> [Study material]
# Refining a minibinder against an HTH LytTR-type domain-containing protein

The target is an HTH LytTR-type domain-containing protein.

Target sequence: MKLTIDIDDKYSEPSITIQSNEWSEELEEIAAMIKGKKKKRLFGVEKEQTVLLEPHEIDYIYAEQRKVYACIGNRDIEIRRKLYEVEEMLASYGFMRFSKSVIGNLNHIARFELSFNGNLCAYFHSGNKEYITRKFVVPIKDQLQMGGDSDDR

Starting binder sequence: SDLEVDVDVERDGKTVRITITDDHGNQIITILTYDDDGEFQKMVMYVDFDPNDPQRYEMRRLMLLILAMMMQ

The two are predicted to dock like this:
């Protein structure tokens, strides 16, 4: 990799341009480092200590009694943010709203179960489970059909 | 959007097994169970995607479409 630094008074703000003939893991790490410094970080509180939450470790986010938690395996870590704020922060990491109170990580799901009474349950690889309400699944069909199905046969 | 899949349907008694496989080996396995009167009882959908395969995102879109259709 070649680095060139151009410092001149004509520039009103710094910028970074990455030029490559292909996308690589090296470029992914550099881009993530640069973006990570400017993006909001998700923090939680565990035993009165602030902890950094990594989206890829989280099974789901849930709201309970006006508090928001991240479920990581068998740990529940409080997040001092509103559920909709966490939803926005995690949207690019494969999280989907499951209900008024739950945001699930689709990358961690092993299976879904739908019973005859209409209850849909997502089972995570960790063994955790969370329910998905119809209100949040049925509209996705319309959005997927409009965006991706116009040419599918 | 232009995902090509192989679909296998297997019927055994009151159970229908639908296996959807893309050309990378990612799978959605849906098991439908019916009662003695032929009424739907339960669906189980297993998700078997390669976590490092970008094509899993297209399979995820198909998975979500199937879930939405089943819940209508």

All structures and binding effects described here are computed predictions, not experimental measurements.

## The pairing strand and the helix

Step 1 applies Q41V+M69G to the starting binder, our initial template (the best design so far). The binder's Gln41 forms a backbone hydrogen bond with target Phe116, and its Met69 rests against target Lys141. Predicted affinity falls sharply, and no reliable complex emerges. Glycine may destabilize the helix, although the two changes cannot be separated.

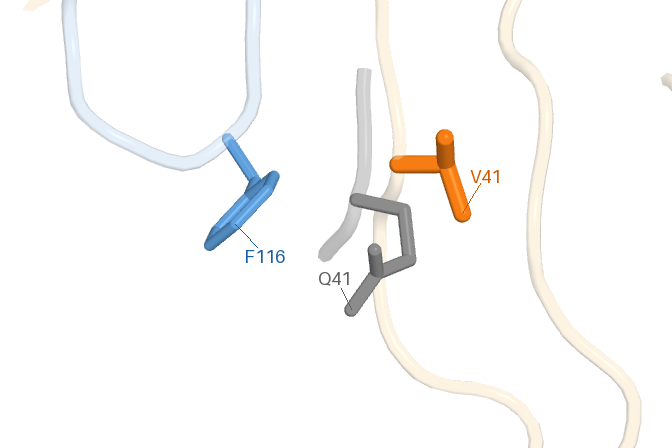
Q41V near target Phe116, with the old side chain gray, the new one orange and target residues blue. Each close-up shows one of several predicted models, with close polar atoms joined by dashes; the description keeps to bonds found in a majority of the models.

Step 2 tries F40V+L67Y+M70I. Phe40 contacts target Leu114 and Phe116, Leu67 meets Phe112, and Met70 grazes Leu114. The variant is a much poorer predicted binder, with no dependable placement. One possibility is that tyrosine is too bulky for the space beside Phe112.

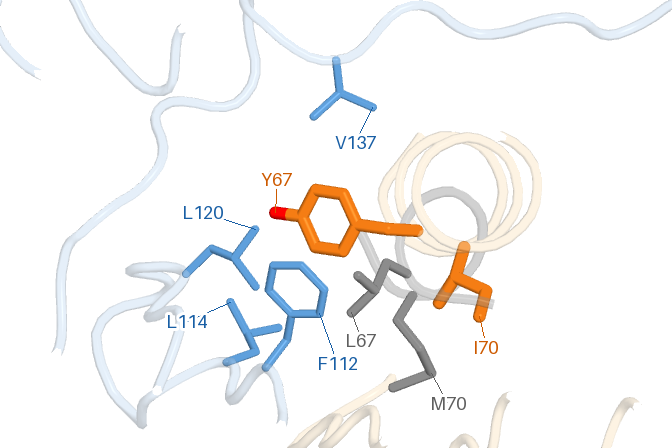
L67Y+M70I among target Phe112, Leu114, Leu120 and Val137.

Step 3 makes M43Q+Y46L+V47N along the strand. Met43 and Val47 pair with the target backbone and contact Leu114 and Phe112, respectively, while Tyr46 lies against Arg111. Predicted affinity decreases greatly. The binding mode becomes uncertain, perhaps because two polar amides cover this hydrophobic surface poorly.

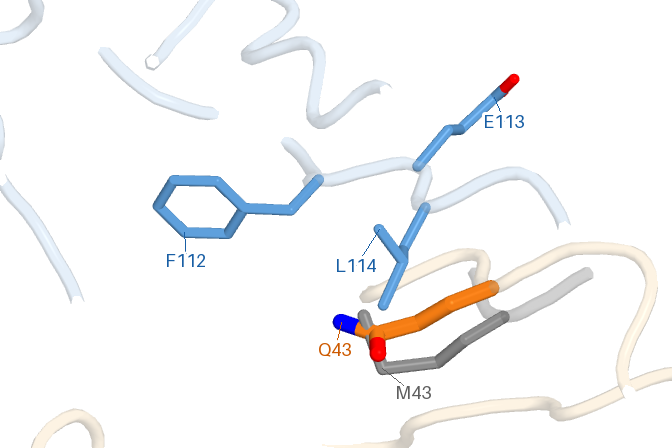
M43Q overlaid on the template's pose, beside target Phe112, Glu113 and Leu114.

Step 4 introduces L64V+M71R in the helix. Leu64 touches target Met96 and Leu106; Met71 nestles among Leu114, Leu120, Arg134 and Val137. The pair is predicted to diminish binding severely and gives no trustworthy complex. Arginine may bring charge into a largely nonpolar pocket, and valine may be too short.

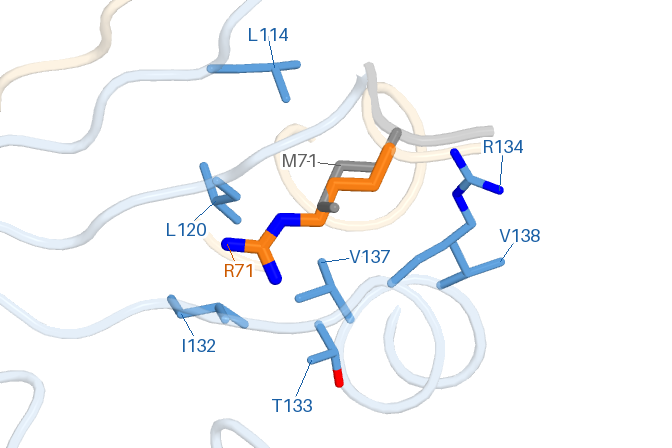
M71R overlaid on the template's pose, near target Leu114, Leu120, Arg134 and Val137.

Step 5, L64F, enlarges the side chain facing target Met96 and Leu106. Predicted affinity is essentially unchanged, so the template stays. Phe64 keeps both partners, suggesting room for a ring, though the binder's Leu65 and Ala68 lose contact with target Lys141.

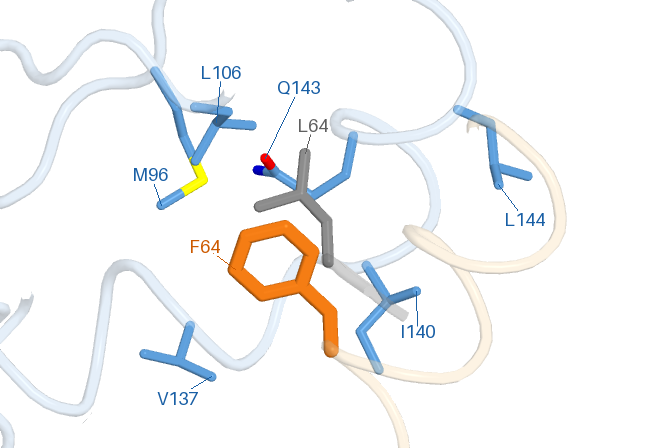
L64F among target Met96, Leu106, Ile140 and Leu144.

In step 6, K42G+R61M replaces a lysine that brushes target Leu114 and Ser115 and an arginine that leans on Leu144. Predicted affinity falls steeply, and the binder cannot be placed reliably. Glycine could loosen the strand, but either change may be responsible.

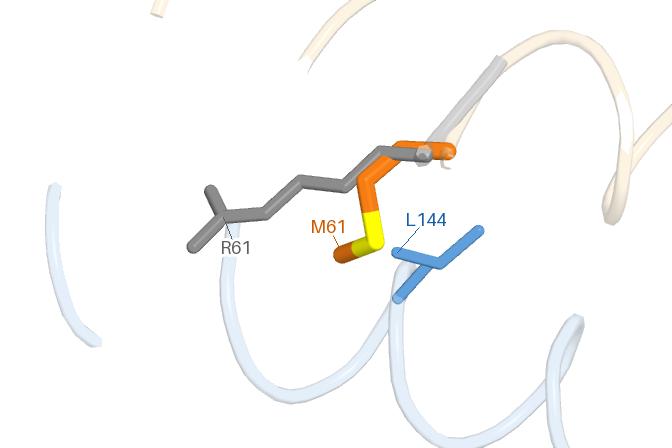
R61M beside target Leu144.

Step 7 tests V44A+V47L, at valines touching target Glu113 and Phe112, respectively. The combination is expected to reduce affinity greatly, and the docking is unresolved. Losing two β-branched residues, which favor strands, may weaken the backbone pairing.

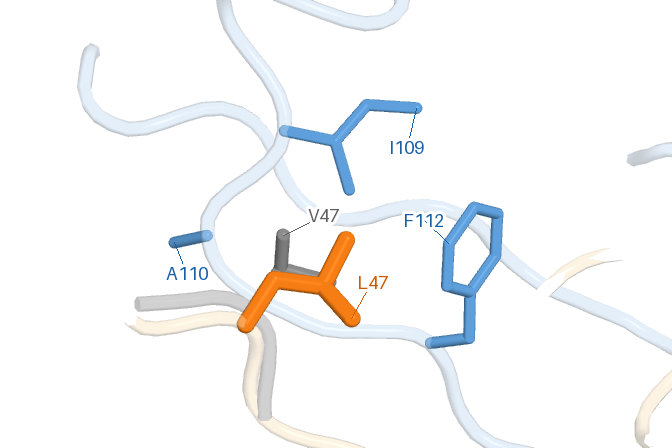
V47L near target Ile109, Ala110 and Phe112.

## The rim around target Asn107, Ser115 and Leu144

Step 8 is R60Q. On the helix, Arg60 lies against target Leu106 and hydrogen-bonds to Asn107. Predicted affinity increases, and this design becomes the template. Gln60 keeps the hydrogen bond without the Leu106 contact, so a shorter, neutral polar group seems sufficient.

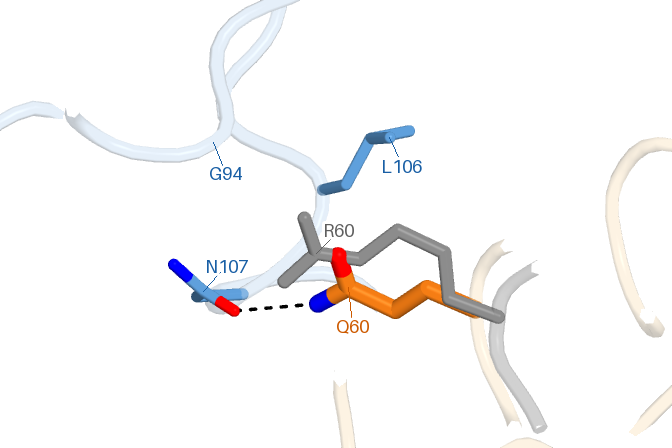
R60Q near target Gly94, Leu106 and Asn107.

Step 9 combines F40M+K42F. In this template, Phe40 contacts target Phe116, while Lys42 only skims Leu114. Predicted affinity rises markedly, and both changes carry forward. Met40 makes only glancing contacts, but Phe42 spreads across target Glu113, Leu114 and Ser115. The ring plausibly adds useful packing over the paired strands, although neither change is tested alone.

> [What you are asked to do]
Retype only the lines from the line with "R61M beside target Leu144." through the last line of the data. Keep both ends and skip the pictures.

> [Solution to this task]
R61M beside target Leu144.

Step 7 tests V44A+V47L, at valines touching target Glu113 and Phe112, respectively. The combination is expected to reduce affinity greatly, and the docking is unresolved. Losing two β-branched residues, which favor strands, may weaken the backbone pairing.

V47L near target Ile109, Ala110 and Phe112.

## The rim around target Asn107, Ser115 and Leu144

Step 8 is R60Q. On the helix, Arg60 lies against target Leu106 and hydrogen-bonds to Asn107. Predicted affinity increases, and this design becomes the template. Gln60 keeps the hydrogen bond without the Leu106 contact, so a shorter, neutral polar group seems sufficient.

R60Q near target Gly94, Leu106 and Asn107.

Step 9 combines F40M+K42F. In this template, Phe40 contacts target Phe116, while Lys42 only skims Leu114. Predicted affinity rises markedly, and both changes carry forward. Met40 makes only glancing contacts, but Phe42 spreads across target Glu113, Leu114 and Ser115. The ring plausibly adds useful packing over the paired strands, although neither change is tested alone.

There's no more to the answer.